终于被精悍的特种兵搂上了,真好!闷s妞谢荷也觉得人生圆满了。
柔情蜜
意的抱了一阵,两人终于起床了,钟树倒是手脚麻利的穿好了衣服,谢荷拿着新娘的衣服有点发呆。
带帽子的红色呢子大衣,这个还好,可是那条深蓝色的踩脚裤n﹏n,泪啊,21世纪,公园里晨练的大妈都不穿这货了,现在她……
觑了眼床边的高筒皮靴,还算有得救,何月的品味还不算太差,时代限制啊没办法的。谢荷苦着脸穿起了踩脚裤,赶忙套上皮靴,蹿到镜子前打量着。

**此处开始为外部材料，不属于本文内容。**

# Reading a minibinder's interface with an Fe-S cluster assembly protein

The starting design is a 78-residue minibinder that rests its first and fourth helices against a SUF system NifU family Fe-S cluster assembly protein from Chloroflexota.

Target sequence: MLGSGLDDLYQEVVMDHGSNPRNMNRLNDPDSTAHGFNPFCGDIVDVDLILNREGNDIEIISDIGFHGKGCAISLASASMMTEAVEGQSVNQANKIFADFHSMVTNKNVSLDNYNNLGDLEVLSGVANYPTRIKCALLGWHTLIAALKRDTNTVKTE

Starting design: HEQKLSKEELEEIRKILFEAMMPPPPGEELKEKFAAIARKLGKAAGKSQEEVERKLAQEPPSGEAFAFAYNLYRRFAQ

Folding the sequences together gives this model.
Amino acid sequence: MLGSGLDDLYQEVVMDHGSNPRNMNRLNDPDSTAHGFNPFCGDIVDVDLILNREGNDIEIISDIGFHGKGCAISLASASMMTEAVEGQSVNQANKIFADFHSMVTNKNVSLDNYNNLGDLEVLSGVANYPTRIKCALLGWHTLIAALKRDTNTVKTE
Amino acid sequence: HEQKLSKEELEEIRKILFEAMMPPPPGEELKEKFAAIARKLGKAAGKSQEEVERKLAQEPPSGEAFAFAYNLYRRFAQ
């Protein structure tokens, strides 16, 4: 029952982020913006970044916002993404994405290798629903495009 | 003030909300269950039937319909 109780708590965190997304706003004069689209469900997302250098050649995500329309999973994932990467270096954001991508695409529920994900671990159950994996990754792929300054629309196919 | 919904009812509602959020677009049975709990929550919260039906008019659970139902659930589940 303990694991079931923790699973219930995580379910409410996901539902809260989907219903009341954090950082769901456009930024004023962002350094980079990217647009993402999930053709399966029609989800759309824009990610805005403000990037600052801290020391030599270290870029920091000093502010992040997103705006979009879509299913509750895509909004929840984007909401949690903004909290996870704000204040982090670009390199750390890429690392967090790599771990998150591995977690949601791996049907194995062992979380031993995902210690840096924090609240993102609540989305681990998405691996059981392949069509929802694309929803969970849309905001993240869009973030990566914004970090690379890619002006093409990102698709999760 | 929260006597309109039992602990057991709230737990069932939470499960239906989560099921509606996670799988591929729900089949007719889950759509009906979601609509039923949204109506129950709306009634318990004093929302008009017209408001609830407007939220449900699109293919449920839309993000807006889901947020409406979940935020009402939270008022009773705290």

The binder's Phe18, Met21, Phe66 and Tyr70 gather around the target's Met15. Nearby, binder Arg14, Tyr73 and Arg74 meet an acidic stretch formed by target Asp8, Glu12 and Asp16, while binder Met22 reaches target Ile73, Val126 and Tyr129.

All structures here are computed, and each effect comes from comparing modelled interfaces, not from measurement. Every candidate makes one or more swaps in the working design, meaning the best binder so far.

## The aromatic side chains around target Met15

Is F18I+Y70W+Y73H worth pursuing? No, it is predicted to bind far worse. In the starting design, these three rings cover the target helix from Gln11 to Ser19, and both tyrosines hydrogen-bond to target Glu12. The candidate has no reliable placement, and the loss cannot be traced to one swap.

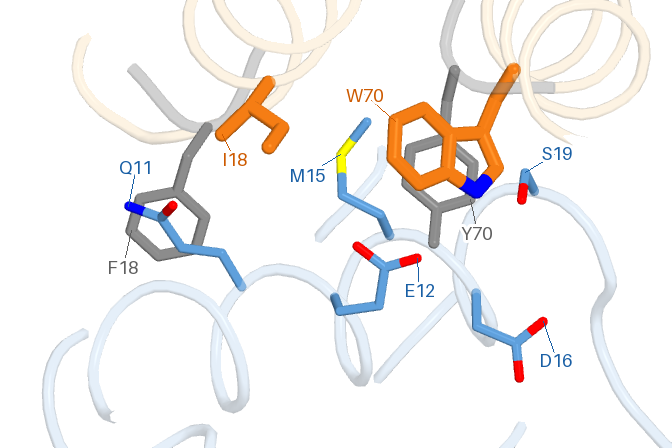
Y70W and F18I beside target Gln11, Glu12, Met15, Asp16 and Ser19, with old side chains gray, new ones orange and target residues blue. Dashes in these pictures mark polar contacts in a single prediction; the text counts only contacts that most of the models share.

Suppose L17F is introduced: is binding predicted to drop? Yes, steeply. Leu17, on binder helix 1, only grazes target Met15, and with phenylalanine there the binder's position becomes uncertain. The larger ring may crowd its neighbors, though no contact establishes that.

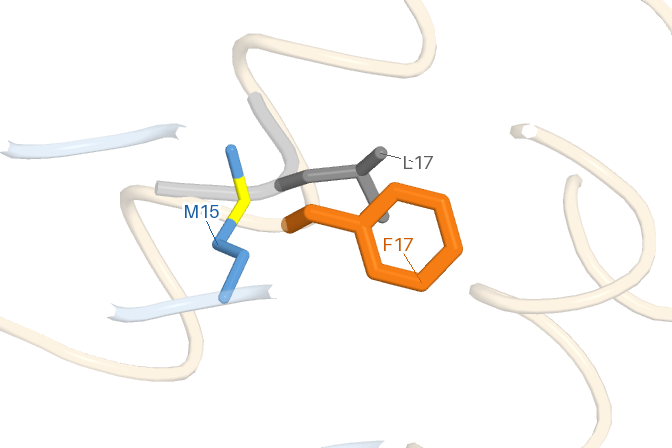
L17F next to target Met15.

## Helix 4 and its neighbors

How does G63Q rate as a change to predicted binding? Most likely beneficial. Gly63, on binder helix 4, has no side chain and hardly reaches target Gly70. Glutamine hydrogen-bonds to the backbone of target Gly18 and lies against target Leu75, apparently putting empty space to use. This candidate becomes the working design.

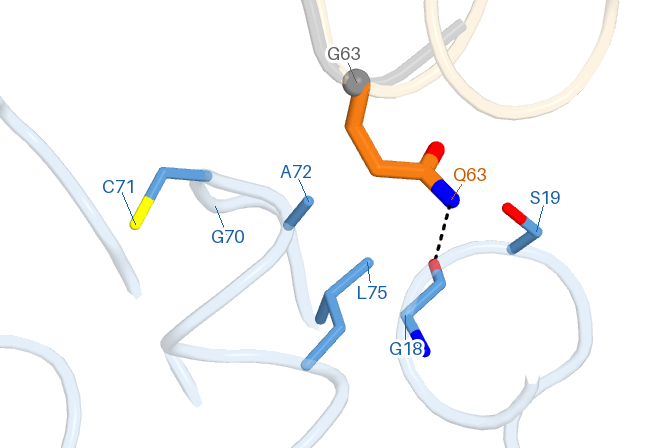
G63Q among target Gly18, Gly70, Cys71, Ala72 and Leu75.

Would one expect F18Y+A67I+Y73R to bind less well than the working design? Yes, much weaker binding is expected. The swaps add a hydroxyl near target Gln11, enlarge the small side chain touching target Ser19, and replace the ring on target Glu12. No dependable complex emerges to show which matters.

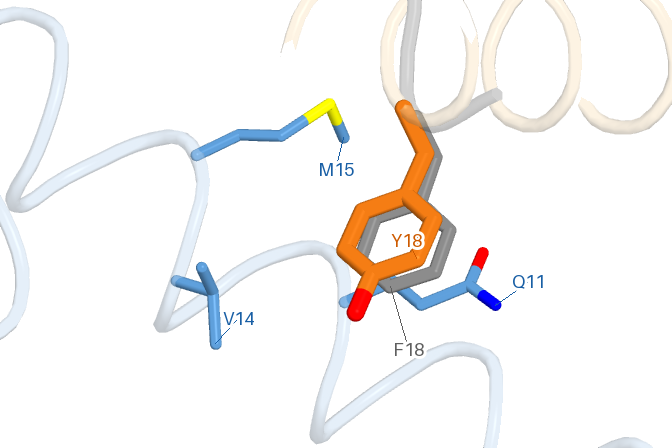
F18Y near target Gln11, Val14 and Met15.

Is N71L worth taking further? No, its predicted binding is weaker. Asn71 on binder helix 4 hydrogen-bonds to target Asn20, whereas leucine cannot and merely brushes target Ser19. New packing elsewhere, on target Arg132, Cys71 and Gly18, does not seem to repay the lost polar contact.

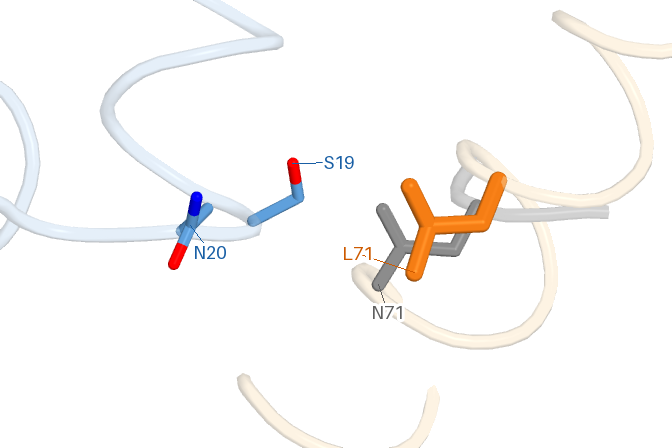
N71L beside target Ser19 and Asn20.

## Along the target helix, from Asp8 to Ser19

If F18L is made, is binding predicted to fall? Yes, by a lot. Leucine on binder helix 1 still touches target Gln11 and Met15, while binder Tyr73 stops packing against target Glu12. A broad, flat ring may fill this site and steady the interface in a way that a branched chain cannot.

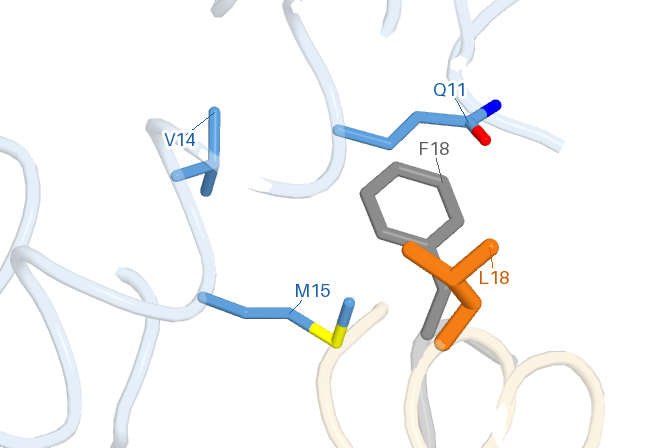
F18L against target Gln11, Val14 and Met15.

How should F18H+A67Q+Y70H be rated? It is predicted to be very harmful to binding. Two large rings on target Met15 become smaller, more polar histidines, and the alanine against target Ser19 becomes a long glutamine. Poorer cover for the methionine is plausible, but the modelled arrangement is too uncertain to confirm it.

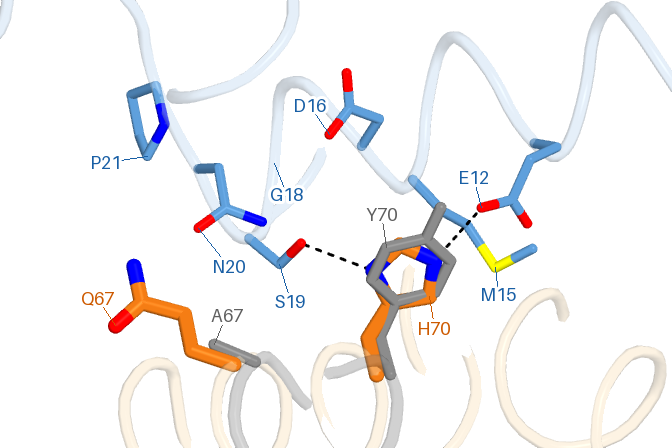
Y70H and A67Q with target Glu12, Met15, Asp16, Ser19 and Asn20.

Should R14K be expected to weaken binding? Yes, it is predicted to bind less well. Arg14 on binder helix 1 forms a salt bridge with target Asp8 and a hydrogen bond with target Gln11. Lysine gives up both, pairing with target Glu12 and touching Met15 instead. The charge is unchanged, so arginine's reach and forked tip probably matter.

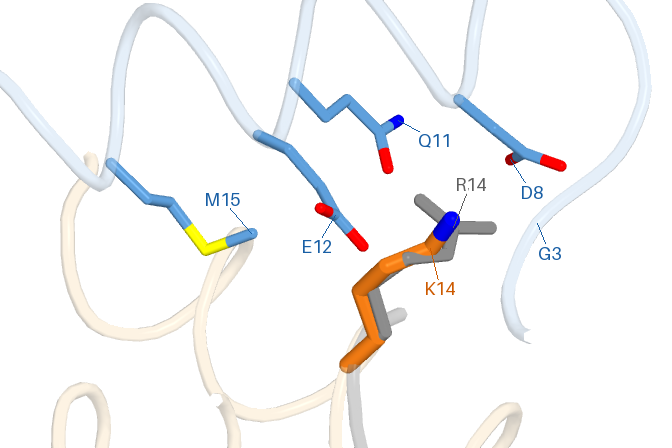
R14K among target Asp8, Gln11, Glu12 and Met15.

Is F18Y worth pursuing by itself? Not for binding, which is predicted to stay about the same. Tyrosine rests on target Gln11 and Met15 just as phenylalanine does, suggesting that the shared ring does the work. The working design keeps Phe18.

“老婆你穿这身真好看。”小钟教官由衷的夸奖着,这么时尚漂亮的老婆,带到部队里还不羡慕死那帮兔崽子。
恩,身材还可以,不胖不瘦,不高不矮,可是看到那排打了发胶,高高立起的刘海,就是当年流行的“j公翘”,谢荷再一次流泪了:这悲催的流行趋势哟,你让21世纪重生过来的姑娘怎么活?
踩脚裤塞在靴子里可以忍,这个“j公翘”不能忍,她果断的命令新郎打点水进来,毫不犹豫的用水洗掉了发胶,左弄右弄的把那排刘海弄顺了,小钟教官忍不住又夸奖:“老婆这样更精神更好看了。”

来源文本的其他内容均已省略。